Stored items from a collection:
===
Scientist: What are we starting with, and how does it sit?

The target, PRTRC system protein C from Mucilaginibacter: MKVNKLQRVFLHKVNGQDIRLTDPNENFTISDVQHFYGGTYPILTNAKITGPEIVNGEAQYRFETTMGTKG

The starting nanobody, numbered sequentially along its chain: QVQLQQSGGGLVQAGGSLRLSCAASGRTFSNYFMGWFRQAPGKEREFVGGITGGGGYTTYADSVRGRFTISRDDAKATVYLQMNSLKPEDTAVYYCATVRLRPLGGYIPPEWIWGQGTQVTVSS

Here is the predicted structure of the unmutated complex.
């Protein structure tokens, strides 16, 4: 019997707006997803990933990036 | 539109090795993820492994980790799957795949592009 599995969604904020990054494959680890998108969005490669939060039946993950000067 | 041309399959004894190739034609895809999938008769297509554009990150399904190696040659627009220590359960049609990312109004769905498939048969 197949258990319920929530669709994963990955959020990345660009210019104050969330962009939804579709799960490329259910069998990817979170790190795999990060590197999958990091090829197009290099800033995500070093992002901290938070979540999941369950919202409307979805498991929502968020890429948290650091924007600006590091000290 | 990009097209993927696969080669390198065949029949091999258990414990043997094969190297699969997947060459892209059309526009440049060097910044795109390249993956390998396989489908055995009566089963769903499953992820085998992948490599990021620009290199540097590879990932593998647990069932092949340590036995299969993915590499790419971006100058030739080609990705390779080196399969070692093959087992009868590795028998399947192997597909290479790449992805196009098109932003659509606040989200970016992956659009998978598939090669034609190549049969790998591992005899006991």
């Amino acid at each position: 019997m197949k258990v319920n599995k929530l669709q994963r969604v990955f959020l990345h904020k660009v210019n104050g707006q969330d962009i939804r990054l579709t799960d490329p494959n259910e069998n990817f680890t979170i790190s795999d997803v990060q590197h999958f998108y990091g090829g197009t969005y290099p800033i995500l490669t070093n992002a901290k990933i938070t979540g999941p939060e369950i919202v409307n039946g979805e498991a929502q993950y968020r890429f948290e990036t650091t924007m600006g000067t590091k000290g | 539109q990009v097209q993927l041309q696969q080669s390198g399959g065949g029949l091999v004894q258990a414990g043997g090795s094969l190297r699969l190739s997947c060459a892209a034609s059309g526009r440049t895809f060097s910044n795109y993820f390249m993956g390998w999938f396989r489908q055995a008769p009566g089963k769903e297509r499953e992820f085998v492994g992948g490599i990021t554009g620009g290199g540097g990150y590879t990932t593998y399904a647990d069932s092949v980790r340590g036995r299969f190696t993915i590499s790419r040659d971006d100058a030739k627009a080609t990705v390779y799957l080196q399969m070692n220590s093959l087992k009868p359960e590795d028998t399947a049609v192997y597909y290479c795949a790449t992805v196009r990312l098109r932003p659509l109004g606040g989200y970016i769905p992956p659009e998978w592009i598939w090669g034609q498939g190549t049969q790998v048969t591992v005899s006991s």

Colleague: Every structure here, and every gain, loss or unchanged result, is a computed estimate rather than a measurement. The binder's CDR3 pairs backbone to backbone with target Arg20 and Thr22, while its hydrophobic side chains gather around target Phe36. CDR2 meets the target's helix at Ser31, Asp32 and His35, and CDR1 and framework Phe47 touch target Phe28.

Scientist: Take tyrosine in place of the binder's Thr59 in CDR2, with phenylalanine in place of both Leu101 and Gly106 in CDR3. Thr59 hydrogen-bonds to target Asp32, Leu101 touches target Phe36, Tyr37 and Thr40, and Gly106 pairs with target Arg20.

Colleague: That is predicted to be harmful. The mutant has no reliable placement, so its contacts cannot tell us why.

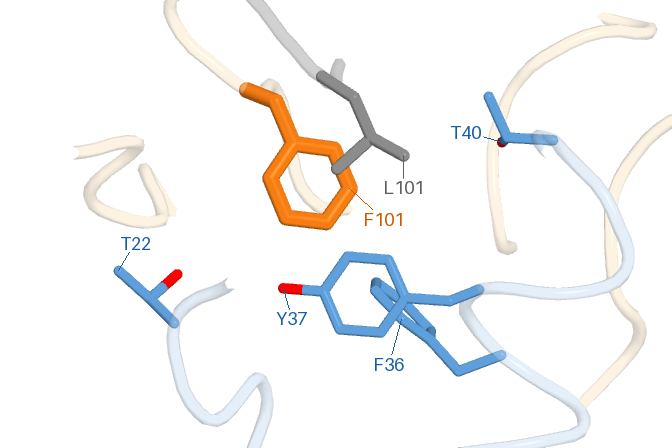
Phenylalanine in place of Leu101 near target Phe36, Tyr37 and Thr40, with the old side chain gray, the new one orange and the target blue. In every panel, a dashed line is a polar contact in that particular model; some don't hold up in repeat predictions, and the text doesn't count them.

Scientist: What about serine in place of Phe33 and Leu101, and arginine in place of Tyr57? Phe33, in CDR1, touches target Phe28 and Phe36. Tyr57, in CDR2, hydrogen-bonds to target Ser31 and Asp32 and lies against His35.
===
◆ **WHAT THIS TASK INVOLVES**
Leave out the pictures and print each record exactly as it stands.

◆ **TASK OUTPUT**
Scientist: What are we starting with, and how does it sit?

The target, PRTRC system protein C from Mucilaginibacter: MKVNKLQRVFLHKVNGQDIRLTDPNENFTISDVQHFYGGTYPILTNAKITGPEIVNGEAQYRFETTMGTKG

The starting nanobody, numbered sequentially along its chain: QVQLQQSGGGLVQAGGSLRLSCAASGRTFSNYFMGWFRQAPGKEREFVGGITGGGGYTTYADSVRGRFTISRDDAKATVYLQMNSLKPEDTAVYYCATVRLRPLGGYIPPEWIWGQGTQVTVSS

Here is the predicted structure of the unmutated complex.
């Protein structure tokens, strides 16, 4: 019997707006997803990933990036 | 539109090795993820492994980790799957795949592009 599995969604904020990054494959680890998108969005490669939060039946993950000067 | 041309399959004894190739034609895809999938008769297509554009990150399904190696040659627009220590359960049609990312109004769905498939048969 197949258990319920929530669709994963990955959020990345660009210019104050969330962009939804579709799960490329259910069998990817979170790190795999990060590197999958990091090829197009290099800033995500070093992002901290938070979540999941369950919202409307979805498991929502968020890429948290650091924007600006590091000290 | 990009097209993927696969080669390198065949029949091999258990414990043997094969190297699969997947060459892209059309526009440049060097910044795109390249993956390998396989489908055995009566089963769903499953992820085998992948490599990021620009290199540097590879990932593998647990069932092949340590036995299969993915590499790419971006100058030739080609990705390779080196399969070692093959087992009868590795028998399947192997597909290479790449992805196009098109932003659509606040989200970016992956659009998978598939090669034609190549049969790998591992005899006991």
């Amino acid at each position: 019997m197949k258990v319920n599995k929530l669709q994963r969604v990955f959020l990345h904020k660009v210019n104050g707006q969330d962009i939804r990054l579709t799960d490329p494959n259910e069998n990817f680890t979170i790190s795999d997803v990060q590197h999958f998108y990091g090829g197009t969005y290099p800033i995500l490669t070093n992002a901290k990933i938070t979540g999941p939060e369950i919202v409307n039946g979805e498991a929502q993950y968020r890429f948290e990036t650091t924007m600006g000067t590091k000290g | 539109q990009v097209q993927l041309q696969q080669s390198g399959g065949g029949l091999v004894q258990a414990g043997g090795s094969l190297r699969l190739s997947c060459a892209a034609s059309g526009r440049t895809f060097s910044n795109y993820f390249m993956g390998w999938f396989r489908q055995a008769p009566g089963k769903e297509r499953e992820f085998v492994g992948g490599i990021t554009g620009g290199g540097g990150y590879t990932t593998y399904a647990d069932s092949v980790r340590g036995r299969f190696t993915i590499s790419r040659d971006d100058a030739k627009a080609t990705v390779y799957l080196q399969m070692n220590s093959l087992k009868p359960e590795d028998t399947a049609v192997y597909y290479c795949a790449t992805v196009r990312l098109r932003p659509l109004g606040g989200y970016i769905p992956p659009e998978w592009i598939w090669g034609q498939g190549t049969q790998v048969t591992v005899s006991s």

Colleague: Every structure here, and every gain, loss or unchanged result, is a computed estimate rather than a measurement. The binder's CDR3 pairs backbone to backbone with target Arg20 and Thr22, while its hydrophobic side chains gather around target Phe36. CDR2 meets the target's helix at Ser31, Asp32 and His35, and CDR1 and framework Phe47 touch target Phe28.

Scientist: Take tyrosine in place of the binder's Thr59 in CDR2, with phenylalanine in place of both Leu101 and Gly106 in CDR3. Thr59 hydrogen-bonds to target Asp32, Leu101 touches target Phe36, Tyr37 and Thr40, and Gly106 pairs with target Arg20.

Colleague: That is predicted to be harmful. The mutant has no reliable placement, so its contacts cannot tell us why.

Phenylalanine in place of Leu101 near target Phe36, Tyr37 and Thr40, with the old side chain gray, the new one orange and the target blue. In every panel, a dashed line is a polar contact in that particular model; some don't hold up in repeat predictions, and the text doesn't count them.

Scientist: What about serine in place of Phe33 and Leu101, and arginine in place of Tyr57? Phe33, in CDR1, touches target Phe28 and Phe36. Tyr57, in CDR2, hydrogen-bonds to target Ser31 and Asp32 and lies against His35.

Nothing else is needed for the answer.